Intersection points for pairs of rhumb lines
[newlat,newlong] = rhxrh(lat1,lon1,az1,lat2,lon2,az2)
[newlat,newlon] = rhxrh(lat1,lon1,az1,lat2,lon2,az2,units)
[newlat,newlong] = rhxrh(lat1,lon1,az1,lat2,lon2,az2) returns in newlat and newlon the location of the intersection point for each pair of rhumb lines input in rhumb line notation. For example, the first line in the pair passes through the point (lat1,lon1) and has a constant azimuth of az1. When the two rhumb lines are identical or do not intersect (conditions that are not, in general, apparent by inspection), two NaNs are returned instead and a warning is displayed. The inputs must be column vectors.
For any pair of rhumb lines, there are three possible intersection conditions: the lines are identical, they intersect once, or they do not intersect at all (except at the poles, where all nonequatorial rhumb lines meet—this is not considered an intersection). rhxrh does not allow multiple rhumb line intersections, although it is possible to construct cases in which such a condition occurs. See the following discussion of Limitations.
Rhumb line notation consists of a point on the line and the constant azimuth of the line.

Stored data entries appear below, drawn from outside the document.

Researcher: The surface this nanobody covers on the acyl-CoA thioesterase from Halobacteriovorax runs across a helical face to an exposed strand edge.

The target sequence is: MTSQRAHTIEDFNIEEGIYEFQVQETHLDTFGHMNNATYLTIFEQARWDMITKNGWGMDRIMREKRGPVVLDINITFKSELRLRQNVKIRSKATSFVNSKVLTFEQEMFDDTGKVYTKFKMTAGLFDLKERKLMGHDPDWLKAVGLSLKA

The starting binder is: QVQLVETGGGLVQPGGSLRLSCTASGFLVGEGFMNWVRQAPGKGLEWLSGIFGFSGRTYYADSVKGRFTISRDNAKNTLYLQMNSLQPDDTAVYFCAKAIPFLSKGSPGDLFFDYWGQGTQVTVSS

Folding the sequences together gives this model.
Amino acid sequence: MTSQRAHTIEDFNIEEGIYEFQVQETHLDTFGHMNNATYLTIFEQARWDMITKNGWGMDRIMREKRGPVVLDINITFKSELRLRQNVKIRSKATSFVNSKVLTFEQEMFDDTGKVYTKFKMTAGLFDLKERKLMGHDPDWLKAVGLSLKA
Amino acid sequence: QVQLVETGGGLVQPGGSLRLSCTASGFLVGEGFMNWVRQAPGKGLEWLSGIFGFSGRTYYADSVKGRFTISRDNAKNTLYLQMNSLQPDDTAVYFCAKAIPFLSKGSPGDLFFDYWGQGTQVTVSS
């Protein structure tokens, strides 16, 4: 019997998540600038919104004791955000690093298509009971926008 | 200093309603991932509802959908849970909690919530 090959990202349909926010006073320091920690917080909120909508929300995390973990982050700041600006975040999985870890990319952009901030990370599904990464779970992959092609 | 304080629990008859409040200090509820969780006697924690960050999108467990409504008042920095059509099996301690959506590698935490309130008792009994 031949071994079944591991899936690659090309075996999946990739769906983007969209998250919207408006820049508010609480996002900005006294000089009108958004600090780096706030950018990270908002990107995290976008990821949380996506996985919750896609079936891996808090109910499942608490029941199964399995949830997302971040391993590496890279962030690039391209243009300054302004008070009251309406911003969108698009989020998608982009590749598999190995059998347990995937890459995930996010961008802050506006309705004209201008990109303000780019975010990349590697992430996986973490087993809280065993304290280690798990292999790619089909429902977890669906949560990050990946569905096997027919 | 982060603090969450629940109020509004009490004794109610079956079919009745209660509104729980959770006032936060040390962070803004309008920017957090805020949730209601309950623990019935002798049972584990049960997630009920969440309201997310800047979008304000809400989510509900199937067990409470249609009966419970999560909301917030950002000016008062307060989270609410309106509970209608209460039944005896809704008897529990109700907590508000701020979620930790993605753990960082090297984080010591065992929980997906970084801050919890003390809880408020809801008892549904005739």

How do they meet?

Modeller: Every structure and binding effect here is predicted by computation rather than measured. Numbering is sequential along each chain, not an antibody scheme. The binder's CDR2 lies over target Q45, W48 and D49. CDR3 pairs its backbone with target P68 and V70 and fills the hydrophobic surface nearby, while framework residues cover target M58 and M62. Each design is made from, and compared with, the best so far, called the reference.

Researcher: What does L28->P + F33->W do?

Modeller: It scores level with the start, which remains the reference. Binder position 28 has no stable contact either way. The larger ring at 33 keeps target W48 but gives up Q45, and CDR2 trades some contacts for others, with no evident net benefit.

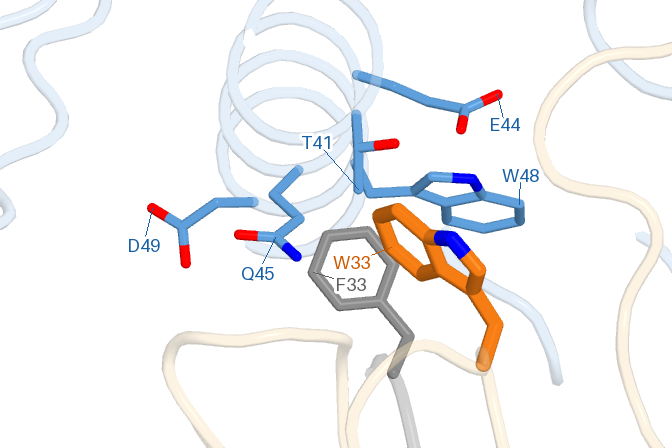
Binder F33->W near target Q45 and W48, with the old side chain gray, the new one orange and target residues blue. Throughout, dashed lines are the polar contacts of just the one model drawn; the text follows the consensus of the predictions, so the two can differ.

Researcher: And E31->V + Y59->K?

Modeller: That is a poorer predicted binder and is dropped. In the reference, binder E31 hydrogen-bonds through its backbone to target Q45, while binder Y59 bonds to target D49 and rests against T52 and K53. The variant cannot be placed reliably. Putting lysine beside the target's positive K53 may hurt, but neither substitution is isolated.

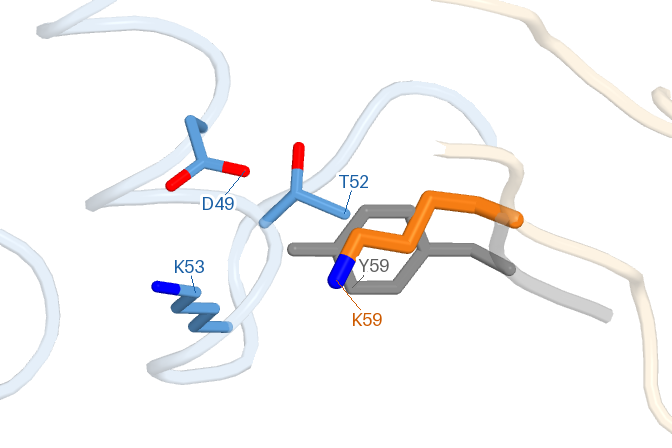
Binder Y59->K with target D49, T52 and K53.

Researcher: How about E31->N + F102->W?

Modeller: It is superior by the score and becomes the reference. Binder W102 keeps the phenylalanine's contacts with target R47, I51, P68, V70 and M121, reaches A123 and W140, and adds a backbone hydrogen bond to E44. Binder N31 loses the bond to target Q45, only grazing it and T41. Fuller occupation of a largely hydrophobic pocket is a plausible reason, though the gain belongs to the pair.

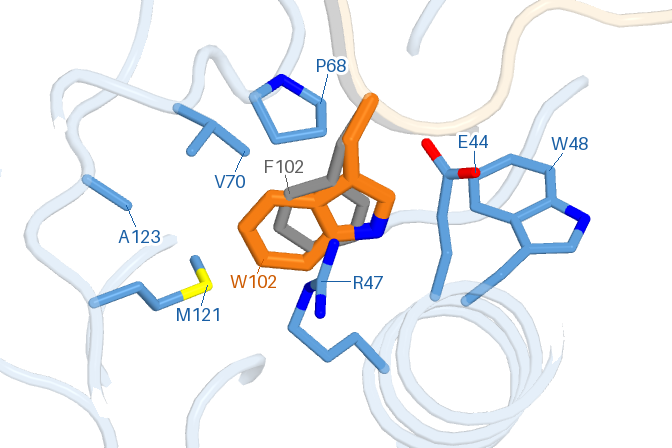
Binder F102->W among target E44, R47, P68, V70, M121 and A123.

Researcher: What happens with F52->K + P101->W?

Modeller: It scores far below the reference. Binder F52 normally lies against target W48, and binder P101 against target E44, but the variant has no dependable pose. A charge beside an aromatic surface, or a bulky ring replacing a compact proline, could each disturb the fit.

Given a starting point at (10ºN,56ºW), a plane maintains a constant heading of 35º. Another plane starts at (0º,10ºW) and proceeds at a constant heading of 310º (–50º). Where would their two paths cross each other?
[newlat,newlong] = rhxrh(10,-56,35,0,-10,310) newlat = 26.9774 newlong = -43.4088
Rhumb lines are specifically helpful in navigation because they represent lines of constant heading, whereas great circles have, in general, continuously changing heading. In fact, the Mercator projection was originally designed so that rhumb lines plot as straight lines, which facilitates both manual plotting with a straightedge and numerical calculations using a Cartesian planar representation. When a rhumb line proceeds off the left or right edge of this representation at some latitude, it reappears on the other edge at the same latitude and continues on the same slope. For rhumb lines where this occurs—for example, one with a heading of 85º—it is easy to imagine another rhumb line, say one with a heading of 0º, repeatedly intersecting the first. The real-world uses of rhumb lines make this merely an intellectual exercise, however, for in practice it is always clear which crossing line segment is relevant. The function rhxrh returns at most one intersection, selecting in each case that line segment containing the input starting point for its computation.